Y así llego a la corriente científica que penetra cada vez más en nuestra literatura. La cuestión del dinero no es más que una consecuencia de la transformación que el espíritu literario ha experimentado en nuestros días; porque la causa primera de esta transformación viene de la aplicación de métodos científicos a las letras, herramientas que el escritor ha tomado prestadas del sabio para retomar con él el análisis de la naturaleza y del hombre. La batalla actual se libra en este terreno: por un lado, los retóricos, los gramáticos, los escritores puros que aspiran a continuar la tradición; por otro, los anatomistas, los analistas, los adeptos a las ciencias de la observación y de la experimentación que quieren volver a dar cuenta de los mecanismos naturales del mundo y la humanidad aproximando lo más posible sus obras a la verdad. Con sus triunfos a principios de siglo, han sentado las bases del nuevo espíritu literario. No se trata de una escuela –lo he repetido cien veces–, sino de una evolución social cuyas fases son fáciles de precisar. Enseguida se ve el abismo que separa a Balzac de cualquier escritor del siglo xvii.

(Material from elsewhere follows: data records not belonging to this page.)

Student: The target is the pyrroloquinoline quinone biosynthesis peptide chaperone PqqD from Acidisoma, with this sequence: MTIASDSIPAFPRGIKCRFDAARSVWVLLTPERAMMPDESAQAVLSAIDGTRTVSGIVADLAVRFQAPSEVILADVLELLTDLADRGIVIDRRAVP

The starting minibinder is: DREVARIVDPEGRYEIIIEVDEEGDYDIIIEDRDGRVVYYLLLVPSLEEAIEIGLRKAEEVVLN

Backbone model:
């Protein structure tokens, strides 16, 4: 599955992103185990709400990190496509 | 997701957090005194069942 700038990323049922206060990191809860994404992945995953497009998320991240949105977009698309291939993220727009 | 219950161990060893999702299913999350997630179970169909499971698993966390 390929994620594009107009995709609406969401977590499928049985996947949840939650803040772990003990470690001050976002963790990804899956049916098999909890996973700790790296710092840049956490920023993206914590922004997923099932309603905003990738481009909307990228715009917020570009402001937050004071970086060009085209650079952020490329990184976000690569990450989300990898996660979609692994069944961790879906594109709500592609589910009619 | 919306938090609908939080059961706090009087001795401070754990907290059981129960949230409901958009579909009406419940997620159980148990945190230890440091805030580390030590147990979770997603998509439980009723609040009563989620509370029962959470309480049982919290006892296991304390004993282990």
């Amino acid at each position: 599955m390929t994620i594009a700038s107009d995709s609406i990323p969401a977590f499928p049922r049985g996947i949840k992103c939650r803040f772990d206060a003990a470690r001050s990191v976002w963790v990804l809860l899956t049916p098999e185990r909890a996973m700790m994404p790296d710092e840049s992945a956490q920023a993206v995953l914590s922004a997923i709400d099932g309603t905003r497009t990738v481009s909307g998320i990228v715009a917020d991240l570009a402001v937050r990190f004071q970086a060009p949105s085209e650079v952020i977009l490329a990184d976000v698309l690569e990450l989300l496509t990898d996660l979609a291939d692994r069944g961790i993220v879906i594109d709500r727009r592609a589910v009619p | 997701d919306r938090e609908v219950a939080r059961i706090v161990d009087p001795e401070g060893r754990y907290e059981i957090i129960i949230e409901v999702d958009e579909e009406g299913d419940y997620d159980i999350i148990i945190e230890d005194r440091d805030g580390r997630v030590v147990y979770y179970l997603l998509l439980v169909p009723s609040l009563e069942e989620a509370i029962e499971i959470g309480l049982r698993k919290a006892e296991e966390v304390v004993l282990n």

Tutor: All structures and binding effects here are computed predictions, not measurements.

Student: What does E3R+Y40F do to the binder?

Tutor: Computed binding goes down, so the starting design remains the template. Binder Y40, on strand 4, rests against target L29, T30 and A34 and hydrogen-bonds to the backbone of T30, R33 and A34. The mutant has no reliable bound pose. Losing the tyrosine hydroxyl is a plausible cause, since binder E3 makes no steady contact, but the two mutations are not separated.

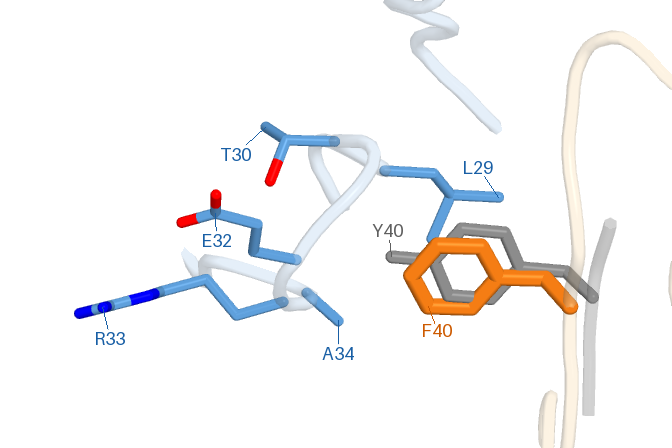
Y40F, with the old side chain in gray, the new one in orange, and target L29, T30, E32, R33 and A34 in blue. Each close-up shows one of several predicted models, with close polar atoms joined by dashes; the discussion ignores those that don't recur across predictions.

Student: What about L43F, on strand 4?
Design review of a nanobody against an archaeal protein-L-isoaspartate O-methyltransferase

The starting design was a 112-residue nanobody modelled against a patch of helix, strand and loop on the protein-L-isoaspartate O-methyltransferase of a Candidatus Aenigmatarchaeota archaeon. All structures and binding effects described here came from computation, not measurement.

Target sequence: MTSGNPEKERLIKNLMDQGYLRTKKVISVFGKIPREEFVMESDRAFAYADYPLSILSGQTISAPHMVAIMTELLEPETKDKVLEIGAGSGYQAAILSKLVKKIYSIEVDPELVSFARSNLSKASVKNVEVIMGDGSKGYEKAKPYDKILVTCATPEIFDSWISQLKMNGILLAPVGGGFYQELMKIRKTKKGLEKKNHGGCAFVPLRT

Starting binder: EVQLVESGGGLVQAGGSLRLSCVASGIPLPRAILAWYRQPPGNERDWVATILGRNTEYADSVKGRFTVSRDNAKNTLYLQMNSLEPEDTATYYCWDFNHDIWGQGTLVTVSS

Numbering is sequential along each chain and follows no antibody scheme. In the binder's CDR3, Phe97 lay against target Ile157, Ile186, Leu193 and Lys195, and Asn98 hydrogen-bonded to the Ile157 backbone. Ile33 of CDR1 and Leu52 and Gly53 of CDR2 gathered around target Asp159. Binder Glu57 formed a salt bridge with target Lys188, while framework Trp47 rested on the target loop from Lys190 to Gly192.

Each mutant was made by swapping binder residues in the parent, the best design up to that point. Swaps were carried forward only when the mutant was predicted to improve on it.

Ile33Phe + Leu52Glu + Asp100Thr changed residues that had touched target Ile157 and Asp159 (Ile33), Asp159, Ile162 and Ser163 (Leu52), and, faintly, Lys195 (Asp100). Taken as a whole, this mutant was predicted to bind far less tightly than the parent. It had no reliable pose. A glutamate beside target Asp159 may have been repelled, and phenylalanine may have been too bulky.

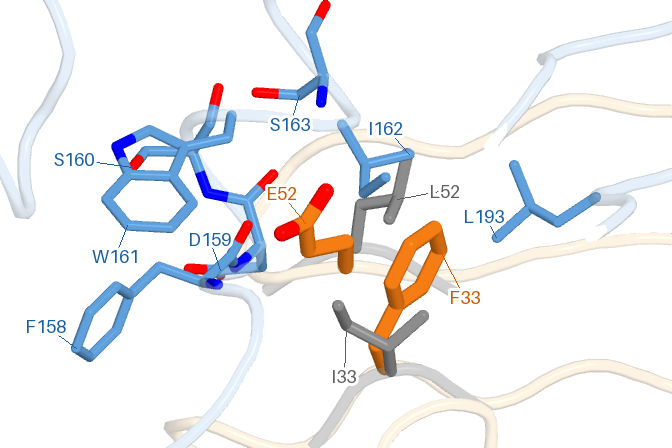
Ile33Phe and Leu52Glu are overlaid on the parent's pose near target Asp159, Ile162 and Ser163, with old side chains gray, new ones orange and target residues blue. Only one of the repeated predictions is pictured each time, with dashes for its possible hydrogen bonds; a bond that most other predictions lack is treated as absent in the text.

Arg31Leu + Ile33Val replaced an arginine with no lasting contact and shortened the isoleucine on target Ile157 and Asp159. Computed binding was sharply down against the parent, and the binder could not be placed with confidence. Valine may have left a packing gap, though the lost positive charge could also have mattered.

Supongamos que Racine hubiera leído en otro tiempo Fedra, su tragedia más ambiciosa, en un salón; las damas escuchan, los académicos aprueban con la cabeza, los asistentes disfrutan con la pomposidad de los versos, la corrección de diatribas, el decoro de los sentimientos y del lenguaje; la obra es una hermosa composición de lógica y de retórica, elaborada a partir de seres abstractos y metafísicos por un escritor que se pliega a las opiniones filosóficas de su tiempo. Tomen ahora La prima Bette e intenten leerla en un salón o en la Academia; esta lectura parecerá inconveniente, las mujeres quedarán escandalizadas; y esto se deberá únicamente a que Balzac ha escrito una obra de observación y de experimentación sobre seres vivos, no tanto como lógico o como retórico, sino como analista que trabaja en la investigación científica de su tiempo. De ahí el abismo que los separa. Cuando Sainte-Beuve gritaba desesperado «Ay, fisiólogos, ¡imposible perderlos de vista!», señalaba el fin del antiguo espíritu literario, pues era consciente de que el reinado de los escritores de antaño tocaba a su fin.
He aquí la situación. En resumidas cuentas: vivimos en una época grande y sería pueril lamentarse por el siglo que está por venir. Al avanzar, lo único que la humanidad deja tras de sí son ruinas; ¿por qué estar siempre volviendo la vista atrás para llorar por la tierra que se abandona, una tierra exhausta y sembrada de ruinas? Sin duda, los siglos del pasado poseen su grandeza literaria, pero pretender permanecer inmóvil en esta grandeza so pretexto de que no existirá otra igual es absurdo. La literatura solo es el producto de una sociedad. Hoy, nuestra sociedad democrática empieza a tener una expresión literaria propia, magnífica y plena. Hay que aceptarla sin lamentaciones ni infantilismos, hay que reconocer el poder, la justicia y la dignidad del dinero, hay que dejarse llevar por este espíritu nuevo, que amplía el ámbito de la literatura por medio de la ciencia, que, por encima de la gramática y de la retórica, por encima de las filosofías y las religiones, trata de alcanzar la belleza de lo verdadero.